La popularité des voitures, en particulier dans la secte Mopar, est également renforcée par leurs apparitions dans des scènes de poursuite policière à grande vitesse de films et d'émissions de télévision populaires des années 1960, 1970 et 1980 (Bullitt/'68, Mary la sale, Larry le fou/'69, Les ducs de Hazzard(/'69, etc.).

Certains passionnés, en particulier les plus jeunes qui s'identifient immédiatement à la berline Charger « Hellcat » de la période moderne et croient que ces voitures télévisées sont les seules OG, ignorent totalement que la Charger de 1968 à 1970 deuxième génération. C'est vrai, la voiture a été introduite en tant que coupé sport de taille moyenne en 1966, une version dérivée de la Dodge Coronet.

En ce qui concerne les muscle cars Mopar, le modèle 1967 est la première Charger qui pouvait être commandée avec un moteur V-8 de 440 pouces cubes. Avec 375 chevaux, le 440 Magnum de la 1967 était le gros bloc qui répartissait essentiellement la différence de performances entre le V-8 de 383 pouces cubes de 325 chevaux et les vénérables moteurs Hemi de 425 chevaux et de 426 pouces cubes qui étaient déjà en jeu depuis un an (les Chargers de 1966 à moteur Hemi étaient surnommées « Boss Hoss »).
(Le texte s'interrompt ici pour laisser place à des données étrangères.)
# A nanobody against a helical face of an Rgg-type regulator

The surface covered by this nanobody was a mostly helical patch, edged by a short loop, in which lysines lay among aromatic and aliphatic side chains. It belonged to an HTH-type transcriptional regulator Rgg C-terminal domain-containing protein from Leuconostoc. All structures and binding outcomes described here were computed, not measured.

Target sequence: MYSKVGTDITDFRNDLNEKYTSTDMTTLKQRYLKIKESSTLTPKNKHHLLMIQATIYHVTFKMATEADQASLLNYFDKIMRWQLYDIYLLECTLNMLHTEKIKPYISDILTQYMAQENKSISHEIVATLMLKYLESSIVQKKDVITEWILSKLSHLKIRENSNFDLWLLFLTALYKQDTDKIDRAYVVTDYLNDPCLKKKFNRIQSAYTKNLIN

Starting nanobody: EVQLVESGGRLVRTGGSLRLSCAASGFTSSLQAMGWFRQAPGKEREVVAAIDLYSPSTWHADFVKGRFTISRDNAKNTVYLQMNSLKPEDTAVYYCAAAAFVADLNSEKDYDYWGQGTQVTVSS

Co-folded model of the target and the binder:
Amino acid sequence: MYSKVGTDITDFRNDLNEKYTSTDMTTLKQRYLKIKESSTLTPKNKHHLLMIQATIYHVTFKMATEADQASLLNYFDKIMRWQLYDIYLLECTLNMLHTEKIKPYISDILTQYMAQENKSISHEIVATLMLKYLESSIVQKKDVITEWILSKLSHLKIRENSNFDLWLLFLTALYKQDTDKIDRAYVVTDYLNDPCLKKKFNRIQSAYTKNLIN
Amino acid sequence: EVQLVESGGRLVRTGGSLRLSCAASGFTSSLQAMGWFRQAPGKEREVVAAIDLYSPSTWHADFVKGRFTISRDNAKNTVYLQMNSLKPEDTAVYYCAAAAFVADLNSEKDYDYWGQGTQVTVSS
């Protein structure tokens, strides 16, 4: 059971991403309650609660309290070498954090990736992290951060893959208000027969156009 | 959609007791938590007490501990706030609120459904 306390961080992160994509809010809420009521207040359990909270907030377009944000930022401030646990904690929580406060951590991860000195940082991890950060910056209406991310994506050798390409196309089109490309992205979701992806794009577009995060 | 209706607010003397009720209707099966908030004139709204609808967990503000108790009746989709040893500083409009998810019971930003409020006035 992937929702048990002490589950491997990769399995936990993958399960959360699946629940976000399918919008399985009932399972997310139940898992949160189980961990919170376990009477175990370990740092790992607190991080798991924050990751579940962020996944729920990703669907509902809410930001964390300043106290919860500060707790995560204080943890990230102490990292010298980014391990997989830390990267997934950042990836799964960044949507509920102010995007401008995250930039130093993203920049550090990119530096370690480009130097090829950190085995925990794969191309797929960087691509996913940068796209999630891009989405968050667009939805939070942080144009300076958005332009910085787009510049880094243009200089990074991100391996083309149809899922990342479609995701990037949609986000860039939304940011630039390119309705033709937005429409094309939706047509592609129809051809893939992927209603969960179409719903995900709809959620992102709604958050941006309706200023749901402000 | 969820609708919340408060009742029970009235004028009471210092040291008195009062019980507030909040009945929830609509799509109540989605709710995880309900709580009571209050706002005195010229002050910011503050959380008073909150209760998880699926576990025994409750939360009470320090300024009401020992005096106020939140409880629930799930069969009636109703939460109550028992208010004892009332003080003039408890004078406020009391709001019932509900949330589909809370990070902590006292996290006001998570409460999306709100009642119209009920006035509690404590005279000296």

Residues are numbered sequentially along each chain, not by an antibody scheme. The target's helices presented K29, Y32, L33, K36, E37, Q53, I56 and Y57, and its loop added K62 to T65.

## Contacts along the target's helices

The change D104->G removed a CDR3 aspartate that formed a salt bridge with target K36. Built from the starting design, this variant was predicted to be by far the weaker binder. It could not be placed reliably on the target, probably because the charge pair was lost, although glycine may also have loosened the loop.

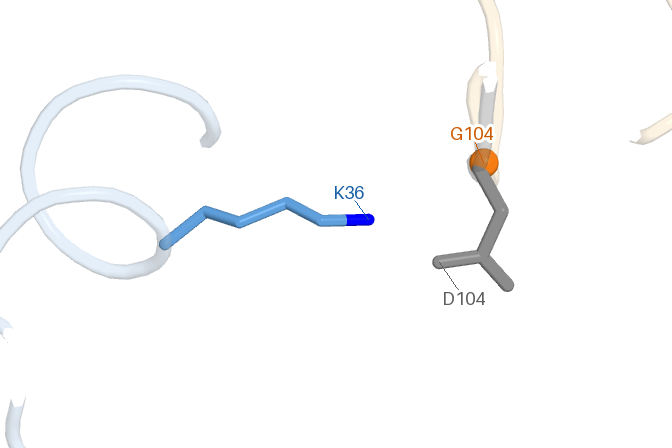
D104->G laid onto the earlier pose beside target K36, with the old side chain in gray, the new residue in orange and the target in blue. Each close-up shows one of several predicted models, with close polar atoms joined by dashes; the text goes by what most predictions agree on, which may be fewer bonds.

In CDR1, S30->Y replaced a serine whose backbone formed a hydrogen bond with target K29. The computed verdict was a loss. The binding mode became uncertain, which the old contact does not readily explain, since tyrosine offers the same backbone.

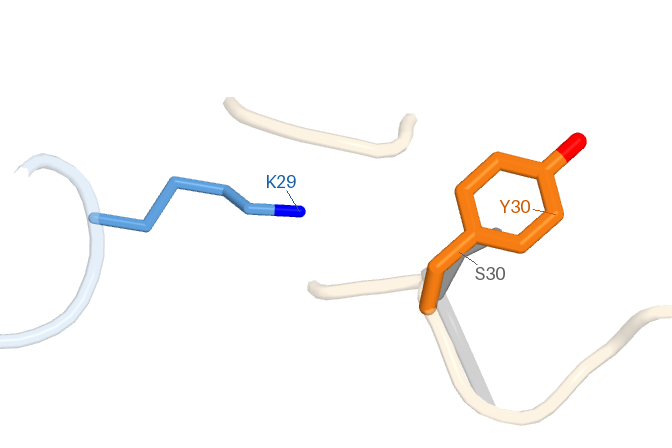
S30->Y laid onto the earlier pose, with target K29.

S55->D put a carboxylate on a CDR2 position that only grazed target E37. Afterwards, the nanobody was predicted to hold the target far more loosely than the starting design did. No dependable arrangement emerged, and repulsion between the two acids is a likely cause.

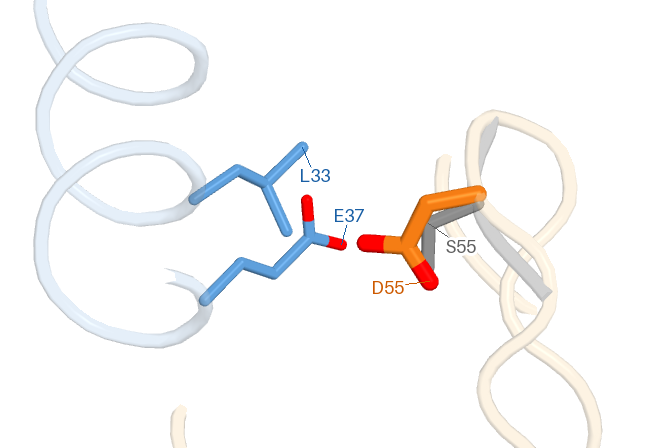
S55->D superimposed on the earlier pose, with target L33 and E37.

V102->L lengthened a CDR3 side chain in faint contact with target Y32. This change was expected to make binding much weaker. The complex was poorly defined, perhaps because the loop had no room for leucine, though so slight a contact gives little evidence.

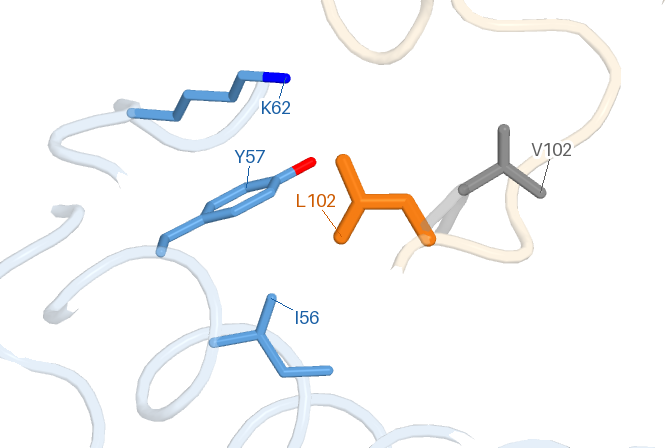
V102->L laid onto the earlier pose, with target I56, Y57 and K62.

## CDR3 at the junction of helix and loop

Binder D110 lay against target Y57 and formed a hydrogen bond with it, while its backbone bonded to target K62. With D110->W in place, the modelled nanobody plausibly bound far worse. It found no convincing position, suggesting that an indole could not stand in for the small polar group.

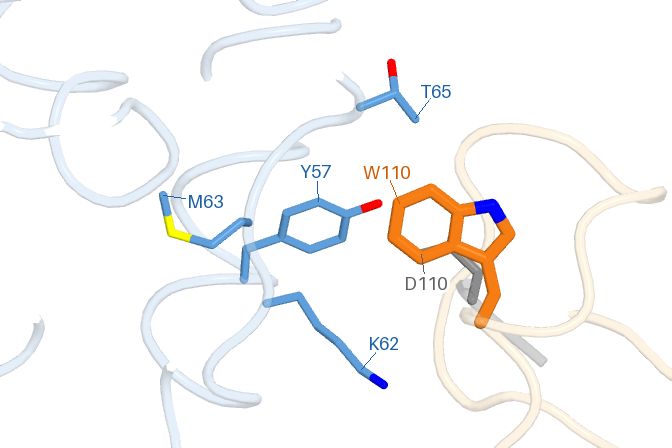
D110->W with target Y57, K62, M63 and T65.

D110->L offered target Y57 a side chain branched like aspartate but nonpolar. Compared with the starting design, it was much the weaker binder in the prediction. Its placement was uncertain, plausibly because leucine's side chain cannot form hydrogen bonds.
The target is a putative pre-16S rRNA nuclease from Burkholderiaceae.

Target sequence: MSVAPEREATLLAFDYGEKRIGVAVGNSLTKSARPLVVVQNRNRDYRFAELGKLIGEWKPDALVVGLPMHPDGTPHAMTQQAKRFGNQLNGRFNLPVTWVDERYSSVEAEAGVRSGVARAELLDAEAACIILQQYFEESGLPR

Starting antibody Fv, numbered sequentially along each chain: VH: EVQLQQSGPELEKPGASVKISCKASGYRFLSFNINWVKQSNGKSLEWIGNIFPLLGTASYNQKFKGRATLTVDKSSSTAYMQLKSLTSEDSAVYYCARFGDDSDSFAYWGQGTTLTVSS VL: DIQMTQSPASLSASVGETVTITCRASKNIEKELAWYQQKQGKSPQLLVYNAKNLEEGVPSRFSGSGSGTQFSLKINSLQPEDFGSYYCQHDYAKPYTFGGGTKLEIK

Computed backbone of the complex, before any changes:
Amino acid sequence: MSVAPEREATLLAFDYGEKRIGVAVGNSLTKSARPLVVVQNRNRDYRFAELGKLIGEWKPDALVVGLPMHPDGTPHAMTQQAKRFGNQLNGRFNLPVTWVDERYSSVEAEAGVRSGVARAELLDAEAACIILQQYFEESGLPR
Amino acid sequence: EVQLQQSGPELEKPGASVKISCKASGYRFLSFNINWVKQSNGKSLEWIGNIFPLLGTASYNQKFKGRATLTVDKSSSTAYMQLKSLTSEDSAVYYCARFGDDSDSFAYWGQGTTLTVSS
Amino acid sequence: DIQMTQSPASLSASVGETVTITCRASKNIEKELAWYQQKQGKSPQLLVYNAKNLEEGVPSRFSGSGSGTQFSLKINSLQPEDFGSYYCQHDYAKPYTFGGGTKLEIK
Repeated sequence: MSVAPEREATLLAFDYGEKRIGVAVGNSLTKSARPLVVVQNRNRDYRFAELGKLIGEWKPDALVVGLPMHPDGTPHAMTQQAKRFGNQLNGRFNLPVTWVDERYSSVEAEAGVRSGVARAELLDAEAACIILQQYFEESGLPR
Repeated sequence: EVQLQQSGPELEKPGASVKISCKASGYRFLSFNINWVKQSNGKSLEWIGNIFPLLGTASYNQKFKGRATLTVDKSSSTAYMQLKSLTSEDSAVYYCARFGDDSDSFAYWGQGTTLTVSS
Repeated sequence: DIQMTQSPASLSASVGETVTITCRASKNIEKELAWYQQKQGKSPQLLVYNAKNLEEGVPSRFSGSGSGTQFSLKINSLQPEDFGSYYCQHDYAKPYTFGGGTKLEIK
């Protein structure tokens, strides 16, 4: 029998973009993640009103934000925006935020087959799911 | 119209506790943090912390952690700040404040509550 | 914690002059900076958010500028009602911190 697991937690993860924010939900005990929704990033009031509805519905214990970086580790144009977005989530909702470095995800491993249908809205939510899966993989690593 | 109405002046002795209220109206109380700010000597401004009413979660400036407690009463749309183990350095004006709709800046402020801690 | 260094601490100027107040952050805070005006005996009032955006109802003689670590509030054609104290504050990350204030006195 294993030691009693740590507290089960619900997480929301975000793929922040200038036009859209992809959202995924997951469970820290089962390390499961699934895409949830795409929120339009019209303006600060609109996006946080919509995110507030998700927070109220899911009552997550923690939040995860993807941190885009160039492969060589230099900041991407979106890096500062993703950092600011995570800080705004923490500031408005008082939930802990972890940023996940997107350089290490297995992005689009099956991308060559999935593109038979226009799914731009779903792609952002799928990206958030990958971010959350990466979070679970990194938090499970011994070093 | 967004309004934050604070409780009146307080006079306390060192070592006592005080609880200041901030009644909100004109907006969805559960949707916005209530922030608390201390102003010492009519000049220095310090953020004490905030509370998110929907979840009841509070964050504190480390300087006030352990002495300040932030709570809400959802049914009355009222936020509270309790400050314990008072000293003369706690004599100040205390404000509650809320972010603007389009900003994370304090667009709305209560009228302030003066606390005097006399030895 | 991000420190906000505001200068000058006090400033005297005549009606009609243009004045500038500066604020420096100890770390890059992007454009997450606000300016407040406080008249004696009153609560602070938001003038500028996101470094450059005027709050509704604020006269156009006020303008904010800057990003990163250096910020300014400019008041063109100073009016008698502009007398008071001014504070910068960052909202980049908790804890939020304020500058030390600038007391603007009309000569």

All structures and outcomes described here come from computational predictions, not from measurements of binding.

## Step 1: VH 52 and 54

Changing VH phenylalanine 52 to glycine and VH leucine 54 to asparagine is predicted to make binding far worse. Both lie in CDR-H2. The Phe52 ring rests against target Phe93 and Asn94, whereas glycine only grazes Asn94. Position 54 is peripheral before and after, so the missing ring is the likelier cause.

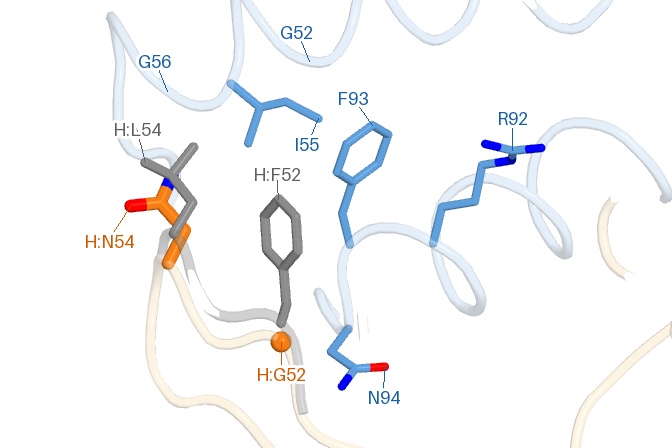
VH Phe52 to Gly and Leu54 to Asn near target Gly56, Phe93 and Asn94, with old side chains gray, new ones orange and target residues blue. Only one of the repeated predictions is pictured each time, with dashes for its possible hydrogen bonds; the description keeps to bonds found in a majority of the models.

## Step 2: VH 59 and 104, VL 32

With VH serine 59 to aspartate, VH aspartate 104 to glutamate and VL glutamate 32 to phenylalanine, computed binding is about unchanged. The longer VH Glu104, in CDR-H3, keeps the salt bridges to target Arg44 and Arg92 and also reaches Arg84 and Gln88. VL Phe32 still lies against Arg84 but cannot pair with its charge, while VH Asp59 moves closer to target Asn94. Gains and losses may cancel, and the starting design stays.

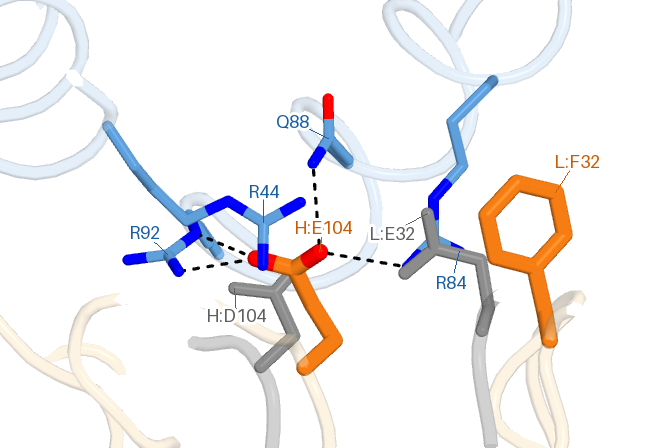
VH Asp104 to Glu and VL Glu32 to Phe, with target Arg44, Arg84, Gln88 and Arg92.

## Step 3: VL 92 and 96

La puissance était là, mais le style extérieur et intérieur pseudo-futuriste (pour le milieu des années 1960) de la voiture n'était pas très attrayant pour le public acheteur. Les ventes décevantes ont motivé la refonte de 1968 qui, associée à un gros bloc et à une transmission manuelle à quatre vitesses, ainsi qu'aux rôles principaux mentionnés ci-dessus à Hollywood, a finalement valu à la Charger son crédit de « badass ». Et le reste, comme on dit, appartient à l'histoire.

Cet exemple exceptionnel de la Dodge Charger 1967 méconnue était le lot n° S18 de Mecum Auctions, qui n'a pas été vendu le samedi 17 août 2024 à Monterey, en Californie. La voiture attire l'attention aujourd'hui car, grâce à la popularité et aux prix scandaleux des Charger 1968-1969, le style « Jetsons » des modèles de première génération (fastback aux bords nets) est mieux accepté, en particulier par les passionnés qui veulent posséder quelque chose de différent.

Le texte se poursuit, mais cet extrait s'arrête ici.